Я проснулся. Сел в темноте. Все спали, не двигаясь, с раскрытыми ртами, угли в жаровне уже стали пеплом.
«Уходи, возлюбленная дева. Мне не дано этого знать, и Христос Спаситель не узнает того, чего знать не хочет, — или того, чего у него никогда не будет, и об этом ему известно».
Она не уходила, Авигея моих снов с распущенными волосами, струящимися по моим рукам, словно Господь в Эдемском саду создал ее для меня.
Нет. Наверное, Господь сотворил сны для подобного осознания — или так казалось Христу Спасителю.

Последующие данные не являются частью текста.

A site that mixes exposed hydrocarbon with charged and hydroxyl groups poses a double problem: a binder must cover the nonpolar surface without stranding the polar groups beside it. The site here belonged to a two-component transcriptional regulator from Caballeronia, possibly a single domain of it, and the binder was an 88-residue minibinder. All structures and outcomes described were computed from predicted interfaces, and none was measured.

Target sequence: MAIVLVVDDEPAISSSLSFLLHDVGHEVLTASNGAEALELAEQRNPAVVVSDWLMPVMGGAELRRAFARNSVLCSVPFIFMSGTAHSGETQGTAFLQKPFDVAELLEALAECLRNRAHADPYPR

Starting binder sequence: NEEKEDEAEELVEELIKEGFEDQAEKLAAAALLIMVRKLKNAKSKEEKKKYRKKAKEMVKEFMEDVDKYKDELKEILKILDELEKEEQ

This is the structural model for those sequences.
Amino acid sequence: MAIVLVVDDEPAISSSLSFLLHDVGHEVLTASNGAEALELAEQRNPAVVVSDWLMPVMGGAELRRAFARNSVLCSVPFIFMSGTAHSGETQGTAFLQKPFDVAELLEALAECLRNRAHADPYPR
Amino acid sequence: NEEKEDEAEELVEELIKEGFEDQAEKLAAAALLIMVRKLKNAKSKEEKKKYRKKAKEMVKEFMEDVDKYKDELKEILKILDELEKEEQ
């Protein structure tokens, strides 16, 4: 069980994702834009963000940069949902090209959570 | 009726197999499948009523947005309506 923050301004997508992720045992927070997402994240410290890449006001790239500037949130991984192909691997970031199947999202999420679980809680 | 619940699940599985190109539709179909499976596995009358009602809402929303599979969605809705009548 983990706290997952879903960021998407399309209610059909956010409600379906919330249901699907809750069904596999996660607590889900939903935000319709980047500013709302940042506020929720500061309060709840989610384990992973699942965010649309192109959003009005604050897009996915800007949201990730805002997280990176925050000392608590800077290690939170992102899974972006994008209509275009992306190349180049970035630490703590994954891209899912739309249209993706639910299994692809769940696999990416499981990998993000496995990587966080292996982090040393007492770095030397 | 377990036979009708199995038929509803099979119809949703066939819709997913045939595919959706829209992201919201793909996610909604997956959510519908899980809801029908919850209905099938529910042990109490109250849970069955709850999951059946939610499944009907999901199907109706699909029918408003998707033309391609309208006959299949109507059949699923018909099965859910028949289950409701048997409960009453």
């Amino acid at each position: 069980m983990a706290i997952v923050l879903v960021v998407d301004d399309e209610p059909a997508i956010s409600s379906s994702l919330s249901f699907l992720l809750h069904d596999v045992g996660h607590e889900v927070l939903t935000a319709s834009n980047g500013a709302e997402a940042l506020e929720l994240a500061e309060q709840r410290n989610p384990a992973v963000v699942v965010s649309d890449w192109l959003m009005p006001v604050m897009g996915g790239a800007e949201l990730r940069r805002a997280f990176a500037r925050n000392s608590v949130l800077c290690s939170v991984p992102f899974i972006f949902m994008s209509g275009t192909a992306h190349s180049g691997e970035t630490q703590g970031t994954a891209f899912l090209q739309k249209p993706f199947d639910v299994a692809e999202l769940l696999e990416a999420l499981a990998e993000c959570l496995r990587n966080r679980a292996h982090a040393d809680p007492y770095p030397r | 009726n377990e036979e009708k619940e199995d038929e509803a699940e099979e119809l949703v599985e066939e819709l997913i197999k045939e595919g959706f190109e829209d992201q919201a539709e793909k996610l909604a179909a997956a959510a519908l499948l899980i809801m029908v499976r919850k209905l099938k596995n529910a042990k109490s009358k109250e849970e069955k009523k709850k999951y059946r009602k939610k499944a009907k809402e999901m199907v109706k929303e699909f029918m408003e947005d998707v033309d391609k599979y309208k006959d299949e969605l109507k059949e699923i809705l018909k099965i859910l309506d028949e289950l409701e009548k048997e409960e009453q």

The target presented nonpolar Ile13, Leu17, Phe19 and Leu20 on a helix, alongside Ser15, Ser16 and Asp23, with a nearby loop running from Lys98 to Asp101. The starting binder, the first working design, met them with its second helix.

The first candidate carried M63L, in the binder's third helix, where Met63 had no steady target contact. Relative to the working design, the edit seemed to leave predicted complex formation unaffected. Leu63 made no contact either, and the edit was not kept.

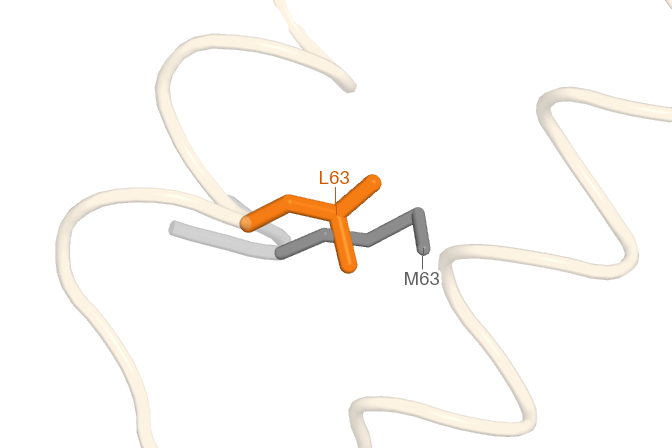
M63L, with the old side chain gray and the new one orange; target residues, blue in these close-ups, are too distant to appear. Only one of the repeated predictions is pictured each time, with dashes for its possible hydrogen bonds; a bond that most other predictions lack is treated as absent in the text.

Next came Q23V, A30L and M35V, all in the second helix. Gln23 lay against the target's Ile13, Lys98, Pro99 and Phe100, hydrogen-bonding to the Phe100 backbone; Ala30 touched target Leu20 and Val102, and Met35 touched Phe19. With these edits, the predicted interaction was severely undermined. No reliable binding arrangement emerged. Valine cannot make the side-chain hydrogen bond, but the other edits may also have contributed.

Я поднялся с циновки и, стараясь не шуметь, подкинул в жаровню углей. Мои братья и племянники не пошевельнулись. Иаков сегодня ночевал с женой в их общей спальне. Маленький Иуда и Маленький Иосиф, оба уже ставшие отцами, спали здесь, подальше от малышни, льнущей к их женам. И здесь же спали сыновья Иакова — Менахем, Исаак и Шаби, прижавшись друг к другу, точно щенята.
Я по очереди перешагнул через всех и вынул из сундука чистую одежду — шерсть пахла солнцем, под которым сушилась. В этом сундуке лежало только чистое.
Я взял одежду и вышел из дома. Порыв холодного ветра в пустынном дворе. Горстка облетевших листьев.
Я остановился посреди выложенной камнем улицы и поднял глаза на величественную бездну сверкающих звезд, распростертую над крышами.
Это безоблачное холодное небо, сплошь усеянное крошечными огоньками, на какой-то миг показалось мне невыразимо прекрасным. Заныло сердце. Как будто небо смотрит прямо мне в глаза и меня покрывает, одаривая своей милостью, бескрайняя сеть, наброшенная чьей-то невидимой рукой. И это небо — вовсе не огромная и непостижимая пустота ночи над дремлющим селением, которое, как сотни других, тянется по склону холма между погребальными пещерами, иссохшими полями и рощицами оливковых деревьев.